=== PROBLEM TO SOLVE ===
Write the records out again without change. Leave the pictures behind.

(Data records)
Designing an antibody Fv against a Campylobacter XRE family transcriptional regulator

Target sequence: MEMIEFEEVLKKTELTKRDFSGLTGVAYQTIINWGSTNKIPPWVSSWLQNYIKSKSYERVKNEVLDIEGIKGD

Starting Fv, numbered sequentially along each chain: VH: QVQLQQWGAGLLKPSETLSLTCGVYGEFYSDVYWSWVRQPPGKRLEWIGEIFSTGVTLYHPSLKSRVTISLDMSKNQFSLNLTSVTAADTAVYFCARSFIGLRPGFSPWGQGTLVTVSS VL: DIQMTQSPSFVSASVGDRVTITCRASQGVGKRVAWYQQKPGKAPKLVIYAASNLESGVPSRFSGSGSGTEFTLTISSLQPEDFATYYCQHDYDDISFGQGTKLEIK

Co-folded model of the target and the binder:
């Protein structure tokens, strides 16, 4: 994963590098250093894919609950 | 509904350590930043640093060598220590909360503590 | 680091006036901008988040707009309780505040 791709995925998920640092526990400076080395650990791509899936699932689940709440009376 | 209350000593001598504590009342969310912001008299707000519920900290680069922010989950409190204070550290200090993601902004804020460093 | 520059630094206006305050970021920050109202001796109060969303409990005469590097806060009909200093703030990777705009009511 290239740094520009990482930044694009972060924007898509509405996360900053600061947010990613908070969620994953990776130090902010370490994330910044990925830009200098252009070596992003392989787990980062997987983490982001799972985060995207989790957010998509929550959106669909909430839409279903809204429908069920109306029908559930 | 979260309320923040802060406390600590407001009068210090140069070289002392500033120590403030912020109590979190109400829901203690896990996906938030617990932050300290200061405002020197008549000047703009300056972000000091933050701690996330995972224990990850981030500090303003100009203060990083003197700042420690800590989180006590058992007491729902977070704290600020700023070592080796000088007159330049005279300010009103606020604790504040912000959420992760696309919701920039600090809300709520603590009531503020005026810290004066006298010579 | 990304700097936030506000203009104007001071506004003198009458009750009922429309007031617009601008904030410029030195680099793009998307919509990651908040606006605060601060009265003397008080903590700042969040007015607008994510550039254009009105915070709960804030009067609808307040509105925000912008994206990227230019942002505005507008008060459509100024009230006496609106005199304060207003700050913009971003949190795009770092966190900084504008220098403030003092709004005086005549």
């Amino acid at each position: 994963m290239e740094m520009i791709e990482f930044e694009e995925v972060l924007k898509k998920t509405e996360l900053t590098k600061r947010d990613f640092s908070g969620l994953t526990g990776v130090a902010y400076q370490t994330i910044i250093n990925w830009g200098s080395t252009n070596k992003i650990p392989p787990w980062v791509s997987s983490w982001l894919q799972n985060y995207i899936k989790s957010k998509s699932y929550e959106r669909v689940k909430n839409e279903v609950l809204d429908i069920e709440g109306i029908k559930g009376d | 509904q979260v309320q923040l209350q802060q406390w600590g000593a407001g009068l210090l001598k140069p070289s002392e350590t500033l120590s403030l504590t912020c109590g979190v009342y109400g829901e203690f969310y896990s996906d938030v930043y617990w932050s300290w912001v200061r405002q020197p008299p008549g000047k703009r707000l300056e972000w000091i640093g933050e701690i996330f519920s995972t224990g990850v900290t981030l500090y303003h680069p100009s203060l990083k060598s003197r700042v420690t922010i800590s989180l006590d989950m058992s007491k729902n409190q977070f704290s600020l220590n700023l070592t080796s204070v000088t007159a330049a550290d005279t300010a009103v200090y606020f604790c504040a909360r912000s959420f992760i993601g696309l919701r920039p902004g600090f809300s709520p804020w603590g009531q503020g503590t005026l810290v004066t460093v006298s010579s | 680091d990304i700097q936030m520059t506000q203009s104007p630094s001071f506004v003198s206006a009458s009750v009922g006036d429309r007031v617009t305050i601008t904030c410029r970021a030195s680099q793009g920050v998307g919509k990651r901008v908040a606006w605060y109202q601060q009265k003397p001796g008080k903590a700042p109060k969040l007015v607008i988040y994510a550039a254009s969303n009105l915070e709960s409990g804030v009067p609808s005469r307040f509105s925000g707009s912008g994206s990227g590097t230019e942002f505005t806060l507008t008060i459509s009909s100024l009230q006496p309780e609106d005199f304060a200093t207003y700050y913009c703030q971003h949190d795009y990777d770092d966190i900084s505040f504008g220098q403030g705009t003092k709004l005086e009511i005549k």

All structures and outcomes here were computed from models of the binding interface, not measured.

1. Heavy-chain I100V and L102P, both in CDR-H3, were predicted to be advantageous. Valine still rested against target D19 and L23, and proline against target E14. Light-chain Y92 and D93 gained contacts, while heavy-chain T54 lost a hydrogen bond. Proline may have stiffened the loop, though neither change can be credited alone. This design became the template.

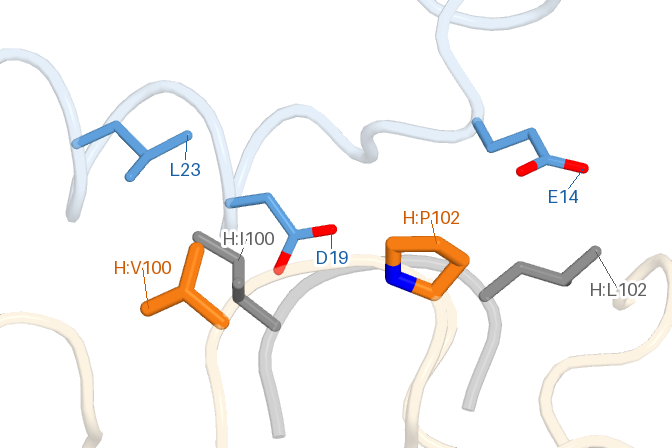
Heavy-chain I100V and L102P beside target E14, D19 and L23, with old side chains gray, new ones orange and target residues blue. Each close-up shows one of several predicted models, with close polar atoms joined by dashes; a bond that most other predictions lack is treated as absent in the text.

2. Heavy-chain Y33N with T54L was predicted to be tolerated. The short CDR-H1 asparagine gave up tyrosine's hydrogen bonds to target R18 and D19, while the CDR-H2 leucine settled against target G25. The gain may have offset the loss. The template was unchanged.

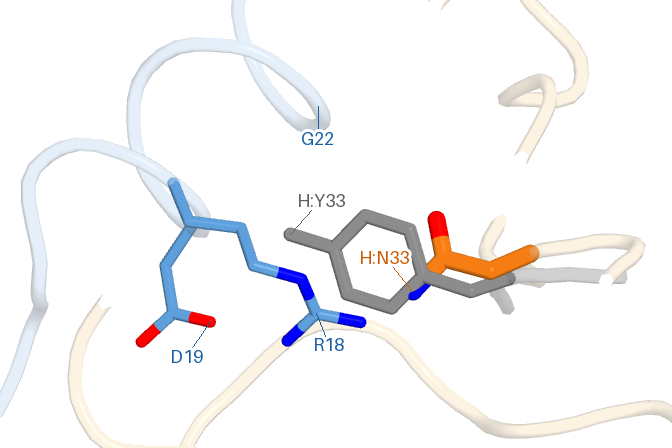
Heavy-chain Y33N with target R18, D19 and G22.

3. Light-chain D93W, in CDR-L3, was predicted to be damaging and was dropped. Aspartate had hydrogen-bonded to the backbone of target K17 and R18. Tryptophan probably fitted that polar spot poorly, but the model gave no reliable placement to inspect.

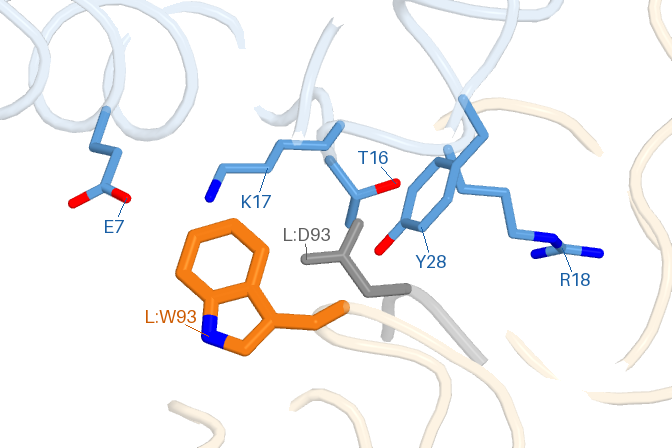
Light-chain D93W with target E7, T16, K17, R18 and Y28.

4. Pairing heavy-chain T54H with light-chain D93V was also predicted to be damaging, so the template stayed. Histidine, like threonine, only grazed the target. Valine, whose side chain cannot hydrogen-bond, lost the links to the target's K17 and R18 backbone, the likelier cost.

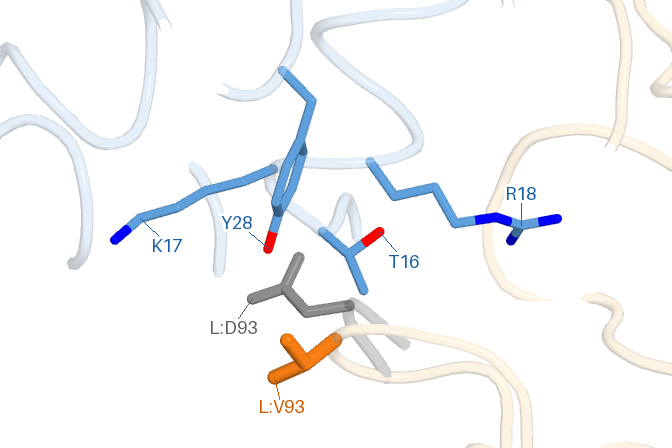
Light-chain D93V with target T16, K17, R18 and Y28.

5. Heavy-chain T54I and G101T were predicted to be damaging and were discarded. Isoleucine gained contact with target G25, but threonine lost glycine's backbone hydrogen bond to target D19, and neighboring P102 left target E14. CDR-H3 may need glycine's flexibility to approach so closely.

=== FINISHED EXERCISE ===
Designing an antibody Fv against a Campylobacter XRE family transcriptional regulator

Target sequence: MEMIEFEEVLKKTELTKRDFSGLTGVAYQTIINWGSTNKIPPWVSSWLQNYIKSKSYERVKNEVLDIEGIKGD

Starting Fv, numbered sequentially along each chain: VH: QVQLQQWGAGLLKPSETLSLTCGVYGEFYSDVYWSWVRQPPGKRLEWIGEIFSTGVTLYHPSLKSRVTISLDMSKNQFSLNLTSVTAADTAVYFCARSFIGLRPGFSPWGQGTLVTVSS VL: DIQMTQSPSFVSASVGDRVTITCRASQGVGKRVAWYQQKPGKAPKLVIYAASNLESGVPSRFSGSGSGTEFTLTISSLQPEDFATYYCQHDYDDISFGQGTKLEIK

Co-folded model of the target and the binder:
């Protein structure tokens, strides 16, 4: 994963590098250093894919609950 | 509904350590930043640093060598220590909360503590 | 680091006036901008988040707009309780505040 791709995925998920640092526990400076080395650990791509899936699932689940709440009376 | 209350000593001598504590009342969310912001008299707000519920900290680069922010989950409190204070550290200090993601902004804020460093 | 520059630094206006305050970021920050109202001796109060969303409990005469590097806060009909200093703030990777705009009511 290239740094520009990482930044694009972060924007898509509405996360900053600061947010990613908070969620994953990776130090902010370490994330910044990925830009200098252009070596992003392989787990980062997987983490982001799972985060995207989790957010998509929550959106669909909430839409279903809204429908069920109306029908559930 | 979260309320923040802060406390600590407001009068210090140069070289002392500033120590403030912020109590979190109400829901203690896990996906938030617990932050300290200061405002020197008549000047703009300056972000000091933050701690996330995972224990990850981030500090303003100009203060990083003197700042420690800590989180006590058992007491729902977070704290600020700023070592080796000088007159330049005279300010009103606020604790504040912000959420992760696309919701920039600090809300709520603590009531503020005026810290004066006298010579 | 990304700097936030506000203009104007001071506004003198009458009750009922429309007031617009601008904030410029030195680099793009998307919509990651908040606006605060601060009265003397008080903590700042969040007015607008994510550039254009009105915070709960804030009067609808307040509105925000912008994206990227230019942002505005507008008060459509100024009230006496609106005199304060207003700050913009971003949190795009770092966190900084504008220098403030003092709004005086005549």
């Amino acid at each position: 994963m290239e740094m520009i791709e990482f930044e694009e995925v972060l924007k898509k998920t509405e996360l900053t590098k600061r947010d990613f640092s908070g969620l994953t526990g990776v130090a902010y400076q370490t994330i910044i250093n990925w830009g200098s080395t252009n070596k992003i650990p392989p787990w980062v791509s997987s983490w982001l894919q799972n985060y995207i899936k989790s957010k998509s699932y929550e959106r669909v689940k909430n839409e279903v609950l809204d429908i069920e709440g109306i029908k559930g009376d | 509904q979260v309320q923040l209350q802060q406390w600590g000593a407001g009068l210090l001598k140069p070289s002392e350590t500033l120590s403030l504590t912020c109590g979190v009342y109400g829901e203690f969310y896990s996906d938030v930043y617990w932050s300290w912001v200061r405002q020197p008299p008549g000047k703009r707000l300056e972000w000091i640093g933050e701690i996330f519920s995972t224990g990850v900290t981030l500090y303003h680069p100009s203060l990083k060598s003197r700042v420690t922010i800590s989180l006590d989950m058992s007491k729902n409190q977070f704290s600020l220590n700023l070592t080796s204070v000088t007159a330049a550290d005279t300010a009103v200090y606020f604790c504040a909360r912000s959420f992760i993601g696309l919701r920039p902004g600090f809300s709520p804020w603590g009531q503020g503590t005026l810290v004066t460093v006298s010579s | 680091d990304i700097q936030m520059t506000q203009s104007p630094s001071f506004v003198s206006a009458s009750v009922g006036d429309r007031v617009t305050i601008t904030c410029r970021a030195s680099q793009g920050v998307g919509k990651r901008v908040a606006w605060y109202q601060q009265k003397p001796g008080k903590a700042p109060k969040l007015v607008i988040y994510a550039a254009s969303n009105l915070e709960s409990g804030v009067p609808s005469r307040f509105s925000g707009s912008g994206s990227g590097t230019e942002f505005t806060l507008t008060i459509s009909s100024l009230q006496p309780e609106d005199f304060a200093t207003y700050y913009c703030q971003h949190d795009y990777d770092d966190i900084s505040f504008g220098q403030g705009t003092k709004l005086e009511i005549k």

All structures and outcomes here were computed from models of the binding interface, not measured.

1. Heavy-chain I100V and L102P, both in CDR-H3, were predicted to be advantageous. Valine still rested against target D19 and L23, and proline against target E14. Light-chain Y92 and D93 gained contacts, while heavy-chain T54 lost a hydrogen bond. Proline may have stiffened the loop, though neither change can be credited alone. This design became the template.

Heavy-chain I100V and L102P beside target E14, D19 and L23, with old side chains gray, new ones orange and target residues blue. Each close-up shows one of several predicted models, with close polar atoms joined by dashes; a bond that most other predictions lack is treated as absent in the text.

2. Heavy-chain Y33N with T54L was predicted to be tolerated. The short CDR-H1 asparagine gave up tyrosine's hydrogen bonds to target R18 and D19, while the CDR-H2 leucine settled against target G25. The gain may have offset the loss. The template was unchanged.

Heavy-chain Y33N with target R18, D19 and G22.

3. Light-chain D93W, in CDR-L3, was predicted to be damaging and was dropped. Aspartate had hydrogen-bonded to the backbone of target K17 and R18. Tryptophan probably fitted that polar spot poorly, but the model gave no reliable placement to inspect.

Light-chain D93W with target E7, T16, K17, R18 and Y28.

4. Pairing heavy-chain T54H with light-chain D93V was also predicted to be damaging, so the template stayed. Histidine, like threonine, only grazed the target. Valine, whose side chain cannot hydrogen-bond, lost the links to the target's K17 and R18 backbone, the likelier cost.

Light-chain D93V with target T16, K17, R18 and Y28.

5. Heavy-chain T54I and G101T were predicted to be damaging and were discarded. Isoleucine gained contact with target G25, but threonine lost glycine's backbone hydrogen bond to target D19, and neighboring P102 left target E14. CDR-H3 may need glycine's flexibility to approach so closely.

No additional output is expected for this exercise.